**Exercise instructions**:
Read through the material below and find each line that has the word "nonpolar"; copy it.
── Data in this exercise ──
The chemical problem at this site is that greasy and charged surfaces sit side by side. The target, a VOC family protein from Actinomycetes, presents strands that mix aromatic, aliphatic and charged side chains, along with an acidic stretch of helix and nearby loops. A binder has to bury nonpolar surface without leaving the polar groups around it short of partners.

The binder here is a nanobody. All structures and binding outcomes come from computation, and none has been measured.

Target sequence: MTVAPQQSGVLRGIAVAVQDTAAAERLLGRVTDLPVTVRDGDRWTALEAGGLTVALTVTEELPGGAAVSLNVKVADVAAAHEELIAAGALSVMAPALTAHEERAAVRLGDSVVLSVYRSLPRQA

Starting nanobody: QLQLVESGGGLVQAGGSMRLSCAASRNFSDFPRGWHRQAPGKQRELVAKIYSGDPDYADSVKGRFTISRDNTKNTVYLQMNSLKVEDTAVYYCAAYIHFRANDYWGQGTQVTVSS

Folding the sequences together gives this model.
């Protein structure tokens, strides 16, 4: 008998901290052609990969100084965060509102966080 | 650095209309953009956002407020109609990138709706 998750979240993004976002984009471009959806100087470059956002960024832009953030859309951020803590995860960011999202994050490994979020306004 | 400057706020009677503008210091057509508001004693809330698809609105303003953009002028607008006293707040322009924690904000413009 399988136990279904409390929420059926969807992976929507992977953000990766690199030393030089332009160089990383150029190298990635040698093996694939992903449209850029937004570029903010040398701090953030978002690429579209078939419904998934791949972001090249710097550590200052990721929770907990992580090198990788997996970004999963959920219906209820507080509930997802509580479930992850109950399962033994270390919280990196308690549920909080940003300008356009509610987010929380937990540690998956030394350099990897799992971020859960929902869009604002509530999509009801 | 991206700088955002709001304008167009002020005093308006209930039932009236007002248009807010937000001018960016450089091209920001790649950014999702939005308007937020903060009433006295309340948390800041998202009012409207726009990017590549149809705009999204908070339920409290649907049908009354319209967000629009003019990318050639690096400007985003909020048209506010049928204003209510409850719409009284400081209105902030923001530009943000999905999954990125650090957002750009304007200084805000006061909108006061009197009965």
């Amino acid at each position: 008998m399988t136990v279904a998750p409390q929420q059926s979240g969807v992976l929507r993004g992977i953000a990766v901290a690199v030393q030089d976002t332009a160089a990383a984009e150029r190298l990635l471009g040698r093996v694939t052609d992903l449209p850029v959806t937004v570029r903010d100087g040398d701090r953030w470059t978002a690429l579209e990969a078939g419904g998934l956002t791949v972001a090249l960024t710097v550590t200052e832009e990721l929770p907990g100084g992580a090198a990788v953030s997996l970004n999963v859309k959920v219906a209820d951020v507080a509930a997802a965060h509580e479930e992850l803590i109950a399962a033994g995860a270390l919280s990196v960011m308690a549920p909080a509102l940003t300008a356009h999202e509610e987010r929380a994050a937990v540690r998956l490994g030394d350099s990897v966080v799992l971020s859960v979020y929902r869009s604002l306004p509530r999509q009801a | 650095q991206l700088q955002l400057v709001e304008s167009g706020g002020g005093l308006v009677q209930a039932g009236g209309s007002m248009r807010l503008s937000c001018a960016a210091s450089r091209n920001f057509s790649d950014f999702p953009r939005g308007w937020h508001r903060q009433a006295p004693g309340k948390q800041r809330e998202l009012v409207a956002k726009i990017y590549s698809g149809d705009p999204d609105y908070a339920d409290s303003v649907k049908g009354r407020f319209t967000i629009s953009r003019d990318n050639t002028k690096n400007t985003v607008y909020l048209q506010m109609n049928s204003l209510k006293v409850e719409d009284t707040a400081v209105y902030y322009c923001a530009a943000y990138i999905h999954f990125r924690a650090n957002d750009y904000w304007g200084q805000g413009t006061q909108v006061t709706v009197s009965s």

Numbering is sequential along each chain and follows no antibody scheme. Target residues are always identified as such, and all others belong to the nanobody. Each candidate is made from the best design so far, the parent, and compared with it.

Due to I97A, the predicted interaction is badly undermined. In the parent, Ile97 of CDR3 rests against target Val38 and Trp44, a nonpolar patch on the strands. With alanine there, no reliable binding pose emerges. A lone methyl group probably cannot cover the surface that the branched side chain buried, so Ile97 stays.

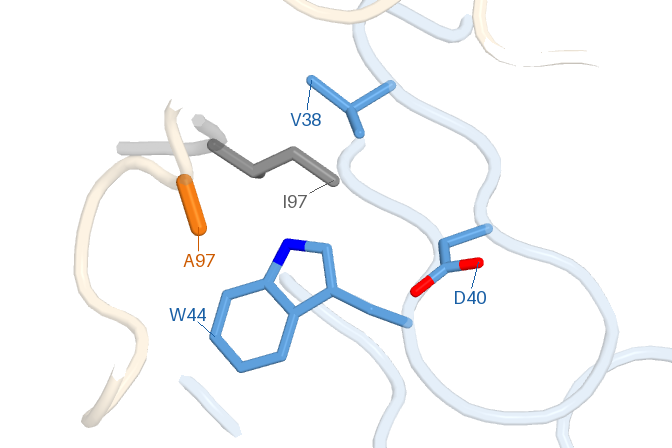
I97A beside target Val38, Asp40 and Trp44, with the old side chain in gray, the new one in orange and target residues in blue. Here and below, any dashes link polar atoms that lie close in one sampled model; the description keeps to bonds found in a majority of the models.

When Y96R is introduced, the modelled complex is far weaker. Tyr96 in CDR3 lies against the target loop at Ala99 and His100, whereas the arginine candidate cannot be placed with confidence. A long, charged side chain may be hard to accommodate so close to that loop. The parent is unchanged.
───
**Output**:
The chemical problem at this site is that greasy and charged surfaces sit side by side. The target, a VOC family protein from Actinomycetes, presents strands that mix aromatic, aliphatic and charged side chains, along with an acidic stretch of helix and nearby loops. A binder has to bury nonpolar surface without leaving the polar groups around it short of partners.
Due to I97A, the predicted interaction is badly undermined. In the parent, Ile97 of CDR3 rests against target Val38 and Trp44, a nonpolar patch on the strands. With alanine there, no reliable binding pose emerges. A lone methyl group probably cannot cover the surface that the branched side chain buried, so Ile97 stays.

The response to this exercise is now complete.